↓

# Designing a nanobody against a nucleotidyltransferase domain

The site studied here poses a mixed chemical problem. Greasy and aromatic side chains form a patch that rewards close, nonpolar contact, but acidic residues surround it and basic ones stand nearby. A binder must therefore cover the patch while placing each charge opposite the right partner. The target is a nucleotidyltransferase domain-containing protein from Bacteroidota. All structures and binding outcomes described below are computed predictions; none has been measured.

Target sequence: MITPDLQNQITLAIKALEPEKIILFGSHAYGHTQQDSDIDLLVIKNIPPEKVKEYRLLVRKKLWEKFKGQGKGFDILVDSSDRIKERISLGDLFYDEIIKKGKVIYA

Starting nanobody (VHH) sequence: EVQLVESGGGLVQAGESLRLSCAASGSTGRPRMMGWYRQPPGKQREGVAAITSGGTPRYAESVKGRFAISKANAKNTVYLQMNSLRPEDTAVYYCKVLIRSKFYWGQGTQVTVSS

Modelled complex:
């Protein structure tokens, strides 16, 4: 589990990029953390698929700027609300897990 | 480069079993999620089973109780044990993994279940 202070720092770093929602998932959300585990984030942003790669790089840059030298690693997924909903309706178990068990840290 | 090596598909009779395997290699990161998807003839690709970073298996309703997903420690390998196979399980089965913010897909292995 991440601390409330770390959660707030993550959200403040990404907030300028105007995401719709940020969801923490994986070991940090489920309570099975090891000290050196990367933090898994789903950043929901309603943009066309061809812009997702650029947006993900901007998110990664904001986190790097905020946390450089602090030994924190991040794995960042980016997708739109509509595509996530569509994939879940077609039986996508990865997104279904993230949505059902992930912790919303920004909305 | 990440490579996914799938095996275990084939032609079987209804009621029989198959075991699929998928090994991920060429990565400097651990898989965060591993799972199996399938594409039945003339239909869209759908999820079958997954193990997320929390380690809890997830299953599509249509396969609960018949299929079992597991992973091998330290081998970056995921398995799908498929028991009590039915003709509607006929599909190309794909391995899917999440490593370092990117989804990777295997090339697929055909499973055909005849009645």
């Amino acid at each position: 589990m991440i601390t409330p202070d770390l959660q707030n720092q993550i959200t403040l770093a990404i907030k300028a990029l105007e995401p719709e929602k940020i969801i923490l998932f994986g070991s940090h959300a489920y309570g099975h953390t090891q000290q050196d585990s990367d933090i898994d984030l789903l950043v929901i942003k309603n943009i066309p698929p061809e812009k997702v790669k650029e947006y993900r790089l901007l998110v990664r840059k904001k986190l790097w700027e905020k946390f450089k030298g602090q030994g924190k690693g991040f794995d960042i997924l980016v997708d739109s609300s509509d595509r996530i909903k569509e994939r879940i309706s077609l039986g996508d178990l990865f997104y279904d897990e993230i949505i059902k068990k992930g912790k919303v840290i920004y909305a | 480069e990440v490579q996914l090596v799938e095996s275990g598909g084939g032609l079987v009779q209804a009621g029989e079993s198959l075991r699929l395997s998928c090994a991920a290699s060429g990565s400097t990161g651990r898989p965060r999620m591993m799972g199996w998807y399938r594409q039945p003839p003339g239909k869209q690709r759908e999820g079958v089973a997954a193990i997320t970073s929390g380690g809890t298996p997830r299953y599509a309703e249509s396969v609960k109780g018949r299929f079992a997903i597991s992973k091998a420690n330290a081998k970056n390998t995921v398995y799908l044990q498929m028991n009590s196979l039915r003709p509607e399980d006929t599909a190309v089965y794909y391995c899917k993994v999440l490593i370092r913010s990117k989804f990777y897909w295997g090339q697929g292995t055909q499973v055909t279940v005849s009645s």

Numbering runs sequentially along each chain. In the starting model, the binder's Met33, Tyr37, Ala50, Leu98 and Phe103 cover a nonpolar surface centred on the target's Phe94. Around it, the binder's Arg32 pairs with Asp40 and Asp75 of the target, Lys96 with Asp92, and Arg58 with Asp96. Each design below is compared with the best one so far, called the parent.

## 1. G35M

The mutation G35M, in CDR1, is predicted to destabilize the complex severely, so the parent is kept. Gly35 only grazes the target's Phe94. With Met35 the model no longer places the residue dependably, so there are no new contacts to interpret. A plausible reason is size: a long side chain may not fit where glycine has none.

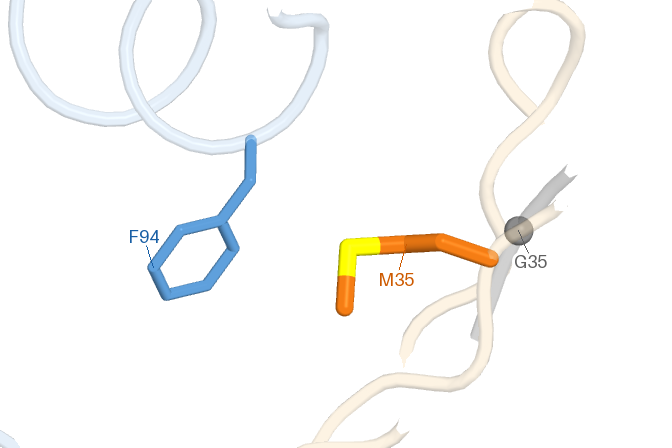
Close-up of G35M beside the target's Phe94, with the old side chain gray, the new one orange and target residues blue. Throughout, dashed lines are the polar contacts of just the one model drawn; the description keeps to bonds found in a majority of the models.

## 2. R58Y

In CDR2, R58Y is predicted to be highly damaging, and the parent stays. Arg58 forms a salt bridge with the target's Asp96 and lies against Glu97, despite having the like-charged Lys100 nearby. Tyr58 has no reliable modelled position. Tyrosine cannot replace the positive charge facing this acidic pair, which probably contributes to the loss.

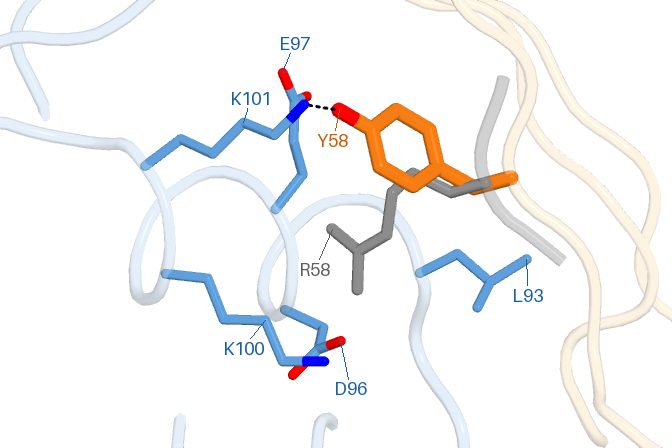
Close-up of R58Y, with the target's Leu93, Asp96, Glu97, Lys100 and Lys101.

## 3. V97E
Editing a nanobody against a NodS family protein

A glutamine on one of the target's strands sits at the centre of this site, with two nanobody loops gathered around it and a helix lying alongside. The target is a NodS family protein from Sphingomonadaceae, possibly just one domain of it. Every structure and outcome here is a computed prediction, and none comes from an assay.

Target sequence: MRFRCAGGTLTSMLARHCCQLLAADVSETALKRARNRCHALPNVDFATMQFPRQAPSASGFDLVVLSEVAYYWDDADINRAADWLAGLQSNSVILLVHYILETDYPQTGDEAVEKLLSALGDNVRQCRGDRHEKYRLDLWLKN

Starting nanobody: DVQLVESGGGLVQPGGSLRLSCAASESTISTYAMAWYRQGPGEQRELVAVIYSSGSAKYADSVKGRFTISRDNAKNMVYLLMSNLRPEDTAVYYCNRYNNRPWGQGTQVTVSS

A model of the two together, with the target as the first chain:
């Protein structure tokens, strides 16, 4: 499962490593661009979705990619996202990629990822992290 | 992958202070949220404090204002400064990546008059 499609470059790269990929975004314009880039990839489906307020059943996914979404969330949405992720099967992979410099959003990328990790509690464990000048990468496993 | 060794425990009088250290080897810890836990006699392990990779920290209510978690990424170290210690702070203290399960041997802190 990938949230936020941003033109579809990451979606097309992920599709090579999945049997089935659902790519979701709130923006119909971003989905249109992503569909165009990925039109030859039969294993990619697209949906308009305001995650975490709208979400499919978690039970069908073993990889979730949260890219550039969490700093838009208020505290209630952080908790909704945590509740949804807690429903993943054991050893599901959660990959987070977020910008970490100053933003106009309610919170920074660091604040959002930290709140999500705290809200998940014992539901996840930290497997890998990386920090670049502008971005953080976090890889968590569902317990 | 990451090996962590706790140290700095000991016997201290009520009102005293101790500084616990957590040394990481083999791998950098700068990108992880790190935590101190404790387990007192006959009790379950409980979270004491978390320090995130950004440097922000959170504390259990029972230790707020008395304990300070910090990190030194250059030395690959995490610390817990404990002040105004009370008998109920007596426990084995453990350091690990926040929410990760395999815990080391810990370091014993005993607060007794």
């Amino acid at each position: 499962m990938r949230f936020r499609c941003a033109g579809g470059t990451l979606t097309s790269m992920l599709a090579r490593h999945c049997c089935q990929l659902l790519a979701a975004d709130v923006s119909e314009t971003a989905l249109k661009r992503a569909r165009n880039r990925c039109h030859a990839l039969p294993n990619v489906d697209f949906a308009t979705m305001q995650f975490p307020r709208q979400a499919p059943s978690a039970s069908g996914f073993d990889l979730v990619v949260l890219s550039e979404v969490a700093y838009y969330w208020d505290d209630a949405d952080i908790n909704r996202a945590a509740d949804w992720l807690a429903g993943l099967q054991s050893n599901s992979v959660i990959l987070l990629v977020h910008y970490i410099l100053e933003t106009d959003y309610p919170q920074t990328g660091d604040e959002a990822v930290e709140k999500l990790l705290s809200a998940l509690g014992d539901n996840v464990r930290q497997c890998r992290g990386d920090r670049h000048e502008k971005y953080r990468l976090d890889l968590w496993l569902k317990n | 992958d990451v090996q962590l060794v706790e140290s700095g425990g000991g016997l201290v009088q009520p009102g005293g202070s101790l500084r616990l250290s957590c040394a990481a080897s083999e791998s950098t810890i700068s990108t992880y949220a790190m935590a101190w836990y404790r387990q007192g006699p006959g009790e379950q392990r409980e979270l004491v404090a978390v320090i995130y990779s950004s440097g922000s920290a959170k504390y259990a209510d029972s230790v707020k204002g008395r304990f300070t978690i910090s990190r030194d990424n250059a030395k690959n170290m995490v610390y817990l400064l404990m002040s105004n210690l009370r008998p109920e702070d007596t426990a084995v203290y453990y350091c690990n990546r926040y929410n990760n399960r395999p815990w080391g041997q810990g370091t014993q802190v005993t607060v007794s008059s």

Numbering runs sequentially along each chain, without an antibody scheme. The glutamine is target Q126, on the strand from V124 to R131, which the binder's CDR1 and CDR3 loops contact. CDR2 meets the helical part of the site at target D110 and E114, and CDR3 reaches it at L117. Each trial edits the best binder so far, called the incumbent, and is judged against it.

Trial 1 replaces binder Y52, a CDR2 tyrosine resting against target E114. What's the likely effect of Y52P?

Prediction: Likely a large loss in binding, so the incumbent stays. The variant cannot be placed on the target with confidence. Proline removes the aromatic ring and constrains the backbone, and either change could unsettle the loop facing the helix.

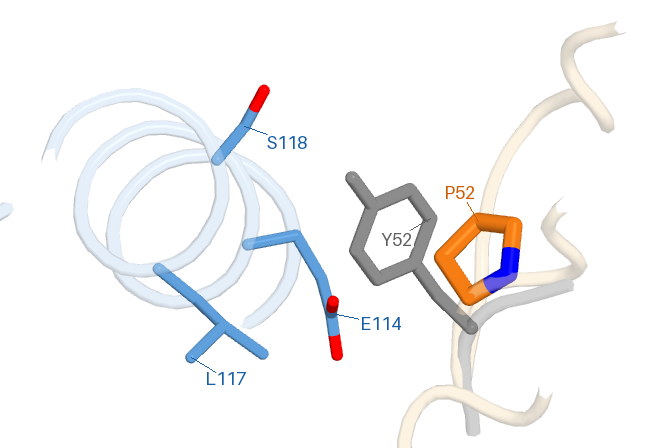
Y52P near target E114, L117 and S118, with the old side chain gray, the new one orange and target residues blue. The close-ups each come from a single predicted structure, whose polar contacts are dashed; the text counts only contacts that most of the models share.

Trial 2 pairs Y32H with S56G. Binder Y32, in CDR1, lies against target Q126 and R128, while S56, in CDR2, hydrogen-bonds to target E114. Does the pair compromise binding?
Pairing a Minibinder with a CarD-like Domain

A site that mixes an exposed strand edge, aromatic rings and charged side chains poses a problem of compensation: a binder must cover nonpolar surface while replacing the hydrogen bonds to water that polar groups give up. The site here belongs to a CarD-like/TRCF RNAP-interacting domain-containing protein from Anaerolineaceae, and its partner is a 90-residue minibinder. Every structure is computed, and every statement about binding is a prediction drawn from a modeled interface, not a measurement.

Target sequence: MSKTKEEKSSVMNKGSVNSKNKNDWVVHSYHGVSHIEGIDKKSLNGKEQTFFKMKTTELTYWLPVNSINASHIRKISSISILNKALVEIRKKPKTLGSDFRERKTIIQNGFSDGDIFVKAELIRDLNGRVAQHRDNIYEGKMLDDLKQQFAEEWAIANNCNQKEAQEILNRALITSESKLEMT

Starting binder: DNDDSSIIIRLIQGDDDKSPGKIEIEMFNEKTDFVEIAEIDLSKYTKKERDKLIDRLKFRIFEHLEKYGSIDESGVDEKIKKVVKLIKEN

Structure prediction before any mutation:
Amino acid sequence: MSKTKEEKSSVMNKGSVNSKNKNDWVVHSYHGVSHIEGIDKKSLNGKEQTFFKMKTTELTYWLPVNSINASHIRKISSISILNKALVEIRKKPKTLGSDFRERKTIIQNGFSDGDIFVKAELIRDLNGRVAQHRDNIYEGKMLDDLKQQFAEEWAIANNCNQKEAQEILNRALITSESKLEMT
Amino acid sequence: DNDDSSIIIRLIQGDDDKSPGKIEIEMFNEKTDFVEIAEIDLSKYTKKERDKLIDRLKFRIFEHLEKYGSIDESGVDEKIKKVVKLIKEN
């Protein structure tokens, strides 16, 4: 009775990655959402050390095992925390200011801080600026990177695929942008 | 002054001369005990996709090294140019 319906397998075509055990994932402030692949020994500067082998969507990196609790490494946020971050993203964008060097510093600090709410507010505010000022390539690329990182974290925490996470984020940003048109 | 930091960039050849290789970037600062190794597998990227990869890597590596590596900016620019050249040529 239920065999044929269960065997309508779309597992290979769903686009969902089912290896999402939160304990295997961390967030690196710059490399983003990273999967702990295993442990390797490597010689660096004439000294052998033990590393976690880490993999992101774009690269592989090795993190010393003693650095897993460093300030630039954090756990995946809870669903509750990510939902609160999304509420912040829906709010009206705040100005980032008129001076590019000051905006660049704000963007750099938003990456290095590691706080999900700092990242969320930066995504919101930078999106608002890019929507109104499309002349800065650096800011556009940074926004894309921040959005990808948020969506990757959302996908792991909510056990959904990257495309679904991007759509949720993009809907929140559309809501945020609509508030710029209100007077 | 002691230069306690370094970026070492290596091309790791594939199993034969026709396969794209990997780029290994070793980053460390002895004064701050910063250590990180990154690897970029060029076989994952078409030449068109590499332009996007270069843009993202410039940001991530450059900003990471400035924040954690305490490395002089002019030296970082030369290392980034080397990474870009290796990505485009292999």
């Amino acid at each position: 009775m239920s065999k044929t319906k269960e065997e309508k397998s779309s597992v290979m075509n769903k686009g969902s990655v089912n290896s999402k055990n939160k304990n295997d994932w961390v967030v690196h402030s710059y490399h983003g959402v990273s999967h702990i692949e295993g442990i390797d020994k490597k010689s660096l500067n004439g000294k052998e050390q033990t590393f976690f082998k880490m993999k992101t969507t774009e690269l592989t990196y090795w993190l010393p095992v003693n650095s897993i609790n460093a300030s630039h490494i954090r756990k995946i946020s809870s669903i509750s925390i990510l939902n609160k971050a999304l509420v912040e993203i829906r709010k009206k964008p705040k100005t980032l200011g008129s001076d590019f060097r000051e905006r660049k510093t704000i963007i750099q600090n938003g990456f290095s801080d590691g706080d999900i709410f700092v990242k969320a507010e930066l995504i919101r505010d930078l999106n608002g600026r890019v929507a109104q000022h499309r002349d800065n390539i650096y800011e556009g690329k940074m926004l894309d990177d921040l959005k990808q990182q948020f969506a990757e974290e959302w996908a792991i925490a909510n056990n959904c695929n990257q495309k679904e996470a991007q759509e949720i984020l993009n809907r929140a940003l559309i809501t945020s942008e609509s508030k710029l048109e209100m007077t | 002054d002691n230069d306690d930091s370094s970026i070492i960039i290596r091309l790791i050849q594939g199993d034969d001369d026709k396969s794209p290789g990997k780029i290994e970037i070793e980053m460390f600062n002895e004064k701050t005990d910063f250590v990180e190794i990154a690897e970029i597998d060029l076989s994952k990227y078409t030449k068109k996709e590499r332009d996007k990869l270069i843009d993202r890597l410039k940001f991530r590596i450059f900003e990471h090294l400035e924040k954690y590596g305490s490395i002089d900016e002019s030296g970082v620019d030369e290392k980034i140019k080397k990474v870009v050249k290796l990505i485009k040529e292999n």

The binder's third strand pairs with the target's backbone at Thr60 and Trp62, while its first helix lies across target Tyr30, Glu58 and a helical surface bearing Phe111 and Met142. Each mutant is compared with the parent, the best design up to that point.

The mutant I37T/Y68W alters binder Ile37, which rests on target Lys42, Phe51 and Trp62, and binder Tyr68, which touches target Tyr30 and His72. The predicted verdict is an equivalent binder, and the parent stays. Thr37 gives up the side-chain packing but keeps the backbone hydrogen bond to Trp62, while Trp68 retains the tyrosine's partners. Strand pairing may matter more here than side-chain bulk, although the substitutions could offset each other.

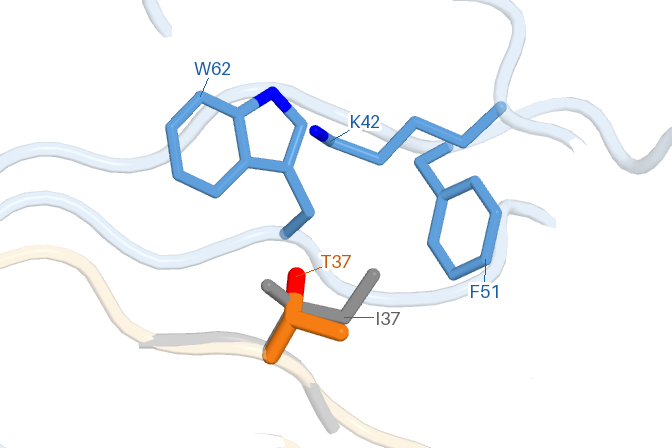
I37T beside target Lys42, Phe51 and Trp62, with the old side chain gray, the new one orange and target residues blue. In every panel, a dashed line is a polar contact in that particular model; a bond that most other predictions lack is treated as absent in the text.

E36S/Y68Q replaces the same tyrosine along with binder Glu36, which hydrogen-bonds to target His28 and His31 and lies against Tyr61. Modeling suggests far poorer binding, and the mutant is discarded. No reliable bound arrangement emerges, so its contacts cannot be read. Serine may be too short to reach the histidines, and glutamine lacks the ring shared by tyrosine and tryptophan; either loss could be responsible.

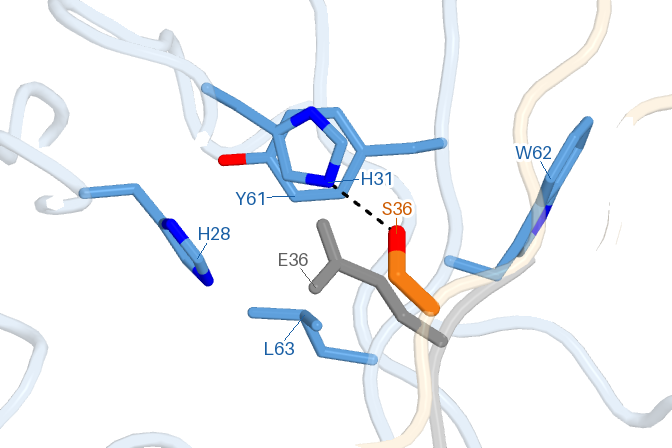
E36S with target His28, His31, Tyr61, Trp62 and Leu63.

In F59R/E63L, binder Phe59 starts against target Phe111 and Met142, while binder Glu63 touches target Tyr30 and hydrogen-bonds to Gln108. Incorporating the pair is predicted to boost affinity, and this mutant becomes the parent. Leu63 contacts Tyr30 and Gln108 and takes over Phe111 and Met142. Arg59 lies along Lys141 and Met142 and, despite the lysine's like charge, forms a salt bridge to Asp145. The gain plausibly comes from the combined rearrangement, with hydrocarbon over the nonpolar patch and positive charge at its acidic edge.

↑

* _Work item_
Say how many lines of the material above contain the string "text". Write nothing but the number.

* _Exercise solution_
2